A discovery using stem cells from a patient with motor neurone disease could help research into treatments for the condition.
The study used a patient’s skin cells to create motor neurons - nerve cells that control muscle activity - and the cells that support them called astrocytes.
Researchers studied these two types of cells in the laboratory.
They found that a protein expressed by abnormalities in a gene linked to motor neurone disease, which is called TDP-43, caused the astrocytes to die.
The study, led by the University of Edinburgh and funded by the Motor Neurone Disease Association, provides fresh insight into the mechanisms involved in the disease.
Motor neurone disease is a devastating and ultimately fatal condition, for which there is no cure or effective treatment.
Although TDP-43 mutations are a rare cause of motor neurone disease (MND), scientists are especially interested in the gene because in the vast majority of MND patients, TDP-43 protein (made by the TDP-43 gene) forms pathological clumps inside motor neurons.

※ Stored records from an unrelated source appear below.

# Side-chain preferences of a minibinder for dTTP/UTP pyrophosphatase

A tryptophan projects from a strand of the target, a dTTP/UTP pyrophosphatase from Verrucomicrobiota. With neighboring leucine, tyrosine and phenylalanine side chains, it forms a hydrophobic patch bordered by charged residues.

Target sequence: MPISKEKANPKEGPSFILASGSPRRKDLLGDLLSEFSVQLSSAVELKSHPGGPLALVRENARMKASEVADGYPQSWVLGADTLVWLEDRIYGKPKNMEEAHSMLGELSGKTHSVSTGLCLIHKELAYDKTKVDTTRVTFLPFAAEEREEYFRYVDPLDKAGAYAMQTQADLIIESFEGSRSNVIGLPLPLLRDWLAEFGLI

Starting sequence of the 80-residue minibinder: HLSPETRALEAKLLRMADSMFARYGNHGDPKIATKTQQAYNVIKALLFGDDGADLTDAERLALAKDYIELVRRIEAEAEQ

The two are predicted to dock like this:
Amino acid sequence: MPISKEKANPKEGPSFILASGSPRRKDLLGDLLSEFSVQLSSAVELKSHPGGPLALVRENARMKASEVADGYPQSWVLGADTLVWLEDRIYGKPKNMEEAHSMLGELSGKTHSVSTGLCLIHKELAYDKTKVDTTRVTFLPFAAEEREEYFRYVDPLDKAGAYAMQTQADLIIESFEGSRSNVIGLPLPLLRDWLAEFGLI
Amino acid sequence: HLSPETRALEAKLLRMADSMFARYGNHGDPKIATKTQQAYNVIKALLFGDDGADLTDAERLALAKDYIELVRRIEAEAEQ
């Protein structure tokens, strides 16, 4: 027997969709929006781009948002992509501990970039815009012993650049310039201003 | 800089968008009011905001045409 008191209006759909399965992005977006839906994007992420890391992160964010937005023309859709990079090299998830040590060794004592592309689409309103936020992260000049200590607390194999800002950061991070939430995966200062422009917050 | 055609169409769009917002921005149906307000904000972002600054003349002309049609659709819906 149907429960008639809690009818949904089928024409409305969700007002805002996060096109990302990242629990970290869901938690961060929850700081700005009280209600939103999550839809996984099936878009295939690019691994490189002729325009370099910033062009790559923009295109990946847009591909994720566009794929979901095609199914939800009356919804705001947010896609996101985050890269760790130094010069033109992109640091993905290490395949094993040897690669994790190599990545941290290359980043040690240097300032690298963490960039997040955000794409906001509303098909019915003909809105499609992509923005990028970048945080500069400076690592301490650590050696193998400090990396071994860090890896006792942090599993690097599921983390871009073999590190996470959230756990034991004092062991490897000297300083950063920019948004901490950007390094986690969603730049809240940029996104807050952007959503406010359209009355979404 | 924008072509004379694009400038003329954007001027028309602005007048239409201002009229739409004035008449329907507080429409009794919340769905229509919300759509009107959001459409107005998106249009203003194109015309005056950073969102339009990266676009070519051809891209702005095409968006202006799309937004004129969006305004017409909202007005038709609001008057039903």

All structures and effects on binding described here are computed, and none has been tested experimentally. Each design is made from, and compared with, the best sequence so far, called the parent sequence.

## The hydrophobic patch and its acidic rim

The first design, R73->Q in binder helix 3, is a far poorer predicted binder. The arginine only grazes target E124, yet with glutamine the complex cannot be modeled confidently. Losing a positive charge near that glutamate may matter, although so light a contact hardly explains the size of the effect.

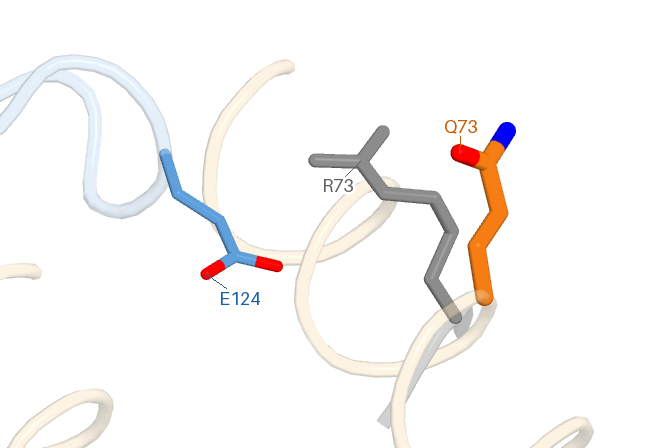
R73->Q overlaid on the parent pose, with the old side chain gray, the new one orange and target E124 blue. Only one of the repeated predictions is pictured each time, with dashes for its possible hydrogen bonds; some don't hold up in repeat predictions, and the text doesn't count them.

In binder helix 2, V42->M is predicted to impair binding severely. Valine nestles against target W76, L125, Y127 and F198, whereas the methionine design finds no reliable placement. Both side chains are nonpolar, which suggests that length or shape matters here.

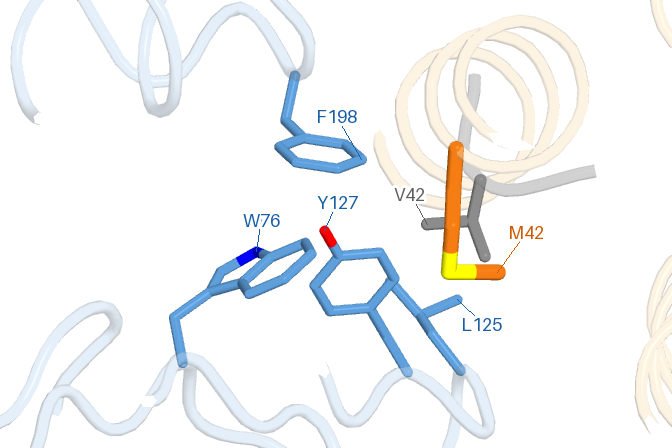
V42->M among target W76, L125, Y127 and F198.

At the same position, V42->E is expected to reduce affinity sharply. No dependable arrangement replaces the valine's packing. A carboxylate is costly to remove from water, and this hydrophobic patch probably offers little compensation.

Motor neurones die in MND leading to paralysis and early death.
This study shows for the first time that abnormal TDP-43 protein causes death of astrocytes.
The researchers, however, found that the damaged astrocytes were not directly toxic to motor neurons.
Better understanding the role of astrocytes could help to inform research into treatments for motor neurone disease (MND).
These findings, published in the journal Proceedings of the National Academy of Sciences., are significant as they show that different mechanisms are at work in different types of MND.
It is not just a question of looking solely at motor neurons, but also the cells that surround them, to understand why motor neurones die. Our aim is to find ways to slow down progression of this devastating disease and ultimately develop a cure.
The research was led by the University’s Euan MacDonald Centre for Motor Neurone Research.
It was carried out in collaboration with King’s College, London, Columbia University in New York, the University of California and the Gladstone Institutes in San Francisco.
From a therapeutic perspective this finding is important because it means that specific treatments targeted at astrocytes may only be relevant and effective, in specific subsets of patients who will have to be carefully selected for drug trials.
We were delighted to be part of this international team, which brought together critical tools, innovative technologies and complementary expertise to do something that no single group could. We are hopeful that the creation of human models of ALS (Amyotrophic lateral sclerosis) will deepen our understanding of the disease in ways that will help us ultimately find relevant therapies for patients.